Data items:
+ + + + +
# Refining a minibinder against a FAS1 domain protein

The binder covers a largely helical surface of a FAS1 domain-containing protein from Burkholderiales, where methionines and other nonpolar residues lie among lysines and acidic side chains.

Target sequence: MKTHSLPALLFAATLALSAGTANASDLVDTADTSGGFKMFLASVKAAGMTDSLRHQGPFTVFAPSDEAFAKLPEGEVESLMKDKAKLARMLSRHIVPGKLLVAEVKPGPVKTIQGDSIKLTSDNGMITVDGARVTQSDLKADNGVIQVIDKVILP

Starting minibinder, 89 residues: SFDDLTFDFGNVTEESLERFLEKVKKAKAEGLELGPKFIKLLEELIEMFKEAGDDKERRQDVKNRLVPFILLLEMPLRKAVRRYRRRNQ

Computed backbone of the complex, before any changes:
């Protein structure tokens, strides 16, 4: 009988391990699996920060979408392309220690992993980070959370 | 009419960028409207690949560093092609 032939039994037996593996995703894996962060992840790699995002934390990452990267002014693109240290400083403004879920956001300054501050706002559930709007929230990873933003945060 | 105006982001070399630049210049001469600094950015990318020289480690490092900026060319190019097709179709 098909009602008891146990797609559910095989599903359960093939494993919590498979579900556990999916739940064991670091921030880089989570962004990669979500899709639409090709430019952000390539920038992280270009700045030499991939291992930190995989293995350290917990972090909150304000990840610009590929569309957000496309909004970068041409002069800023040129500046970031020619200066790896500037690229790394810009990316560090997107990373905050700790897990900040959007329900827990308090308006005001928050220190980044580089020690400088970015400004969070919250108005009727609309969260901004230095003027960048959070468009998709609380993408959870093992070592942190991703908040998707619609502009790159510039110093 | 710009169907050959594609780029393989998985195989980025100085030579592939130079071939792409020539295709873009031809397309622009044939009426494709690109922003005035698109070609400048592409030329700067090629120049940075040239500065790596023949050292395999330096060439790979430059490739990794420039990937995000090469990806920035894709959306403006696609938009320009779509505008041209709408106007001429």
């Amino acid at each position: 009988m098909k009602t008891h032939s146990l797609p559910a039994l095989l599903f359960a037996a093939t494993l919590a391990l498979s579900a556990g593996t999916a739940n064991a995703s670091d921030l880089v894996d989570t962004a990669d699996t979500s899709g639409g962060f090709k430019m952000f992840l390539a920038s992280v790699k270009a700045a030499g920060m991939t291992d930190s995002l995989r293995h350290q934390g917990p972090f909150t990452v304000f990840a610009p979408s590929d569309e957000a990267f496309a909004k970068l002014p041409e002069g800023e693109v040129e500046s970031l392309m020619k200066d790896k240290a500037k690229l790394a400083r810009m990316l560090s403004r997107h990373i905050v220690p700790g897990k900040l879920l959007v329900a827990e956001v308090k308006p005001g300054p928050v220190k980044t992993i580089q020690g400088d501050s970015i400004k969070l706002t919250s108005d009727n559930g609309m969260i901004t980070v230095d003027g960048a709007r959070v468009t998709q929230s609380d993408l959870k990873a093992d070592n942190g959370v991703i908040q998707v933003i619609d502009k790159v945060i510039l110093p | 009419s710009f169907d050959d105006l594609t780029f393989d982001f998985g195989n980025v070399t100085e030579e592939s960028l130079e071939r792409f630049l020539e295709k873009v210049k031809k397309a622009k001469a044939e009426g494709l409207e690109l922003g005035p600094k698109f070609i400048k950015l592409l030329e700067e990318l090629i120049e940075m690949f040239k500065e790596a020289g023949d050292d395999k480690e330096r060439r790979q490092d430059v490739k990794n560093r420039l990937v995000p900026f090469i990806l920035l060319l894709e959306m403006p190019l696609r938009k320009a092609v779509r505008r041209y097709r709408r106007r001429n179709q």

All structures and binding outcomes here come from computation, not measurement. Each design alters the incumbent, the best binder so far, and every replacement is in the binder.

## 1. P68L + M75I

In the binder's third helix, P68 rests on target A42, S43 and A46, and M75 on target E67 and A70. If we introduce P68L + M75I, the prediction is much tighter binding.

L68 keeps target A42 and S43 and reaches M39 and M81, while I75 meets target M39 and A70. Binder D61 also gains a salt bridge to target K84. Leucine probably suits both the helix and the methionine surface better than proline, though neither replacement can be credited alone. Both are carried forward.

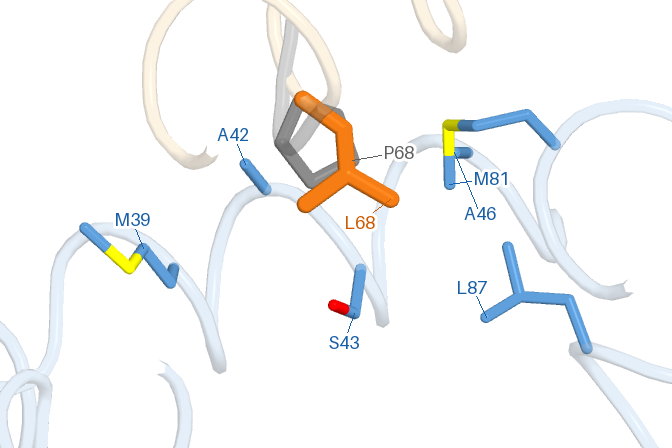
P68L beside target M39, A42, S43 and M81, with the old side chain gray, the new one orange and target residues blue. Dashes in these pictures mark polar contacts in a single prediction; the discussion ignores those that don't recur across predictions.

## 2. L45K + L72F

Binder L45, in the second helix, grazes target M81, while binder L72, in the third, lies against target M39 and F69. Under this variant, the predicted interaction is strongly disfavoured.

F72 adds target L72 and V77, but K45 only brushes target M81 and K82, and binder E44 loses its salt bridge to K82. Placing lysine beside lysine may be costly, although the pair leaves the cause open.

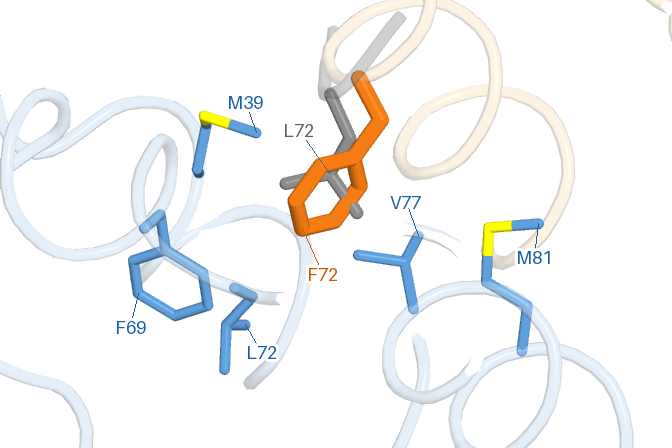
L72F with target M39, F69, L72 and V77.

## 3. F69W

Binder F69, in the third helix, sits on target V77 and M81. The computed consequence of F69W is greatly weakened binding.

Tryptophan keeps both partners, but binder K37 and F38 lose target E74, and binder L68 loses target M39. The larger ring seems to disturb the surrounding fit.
+ + + + +
Exercise brief »
Nothing but the lines from the first line of the data through the line with "Computed backbone of" should be returned, exactly as they appear, both ends included.

Task result »
# Refining a minibinder against a FAS1 domain protein

The binder covers a largely helical surface of a FAS1 domain-containing protein from Burkholderiales, where methionines and other nonpolar residues lie among lysines and acidic side chains.

Target sequence: MKTHSLPALLFAATLALSAGTANASDLVDTADTSGGFKMFLASVKAAGMTDSLRHQGPFTVFAPSDEAFAKLPEGEVESLMKDKAKLARMLSRHIVPGKLLVAEVKPGPVKTIQGDSIKLTSDNGMITVDGARVTQSDLKADNGVIQVIDKVILP

Starting minibinder, 89 residues: SFDDLTFDFGNVTEESLERFLEKVKKAKAEGLELGPKFIKLLEELIEMFKEAGDDKERRQDVKNRLVPFILLLEMPLRKAVRRYRRRNQ

Computed backbone of the complex, before any changes:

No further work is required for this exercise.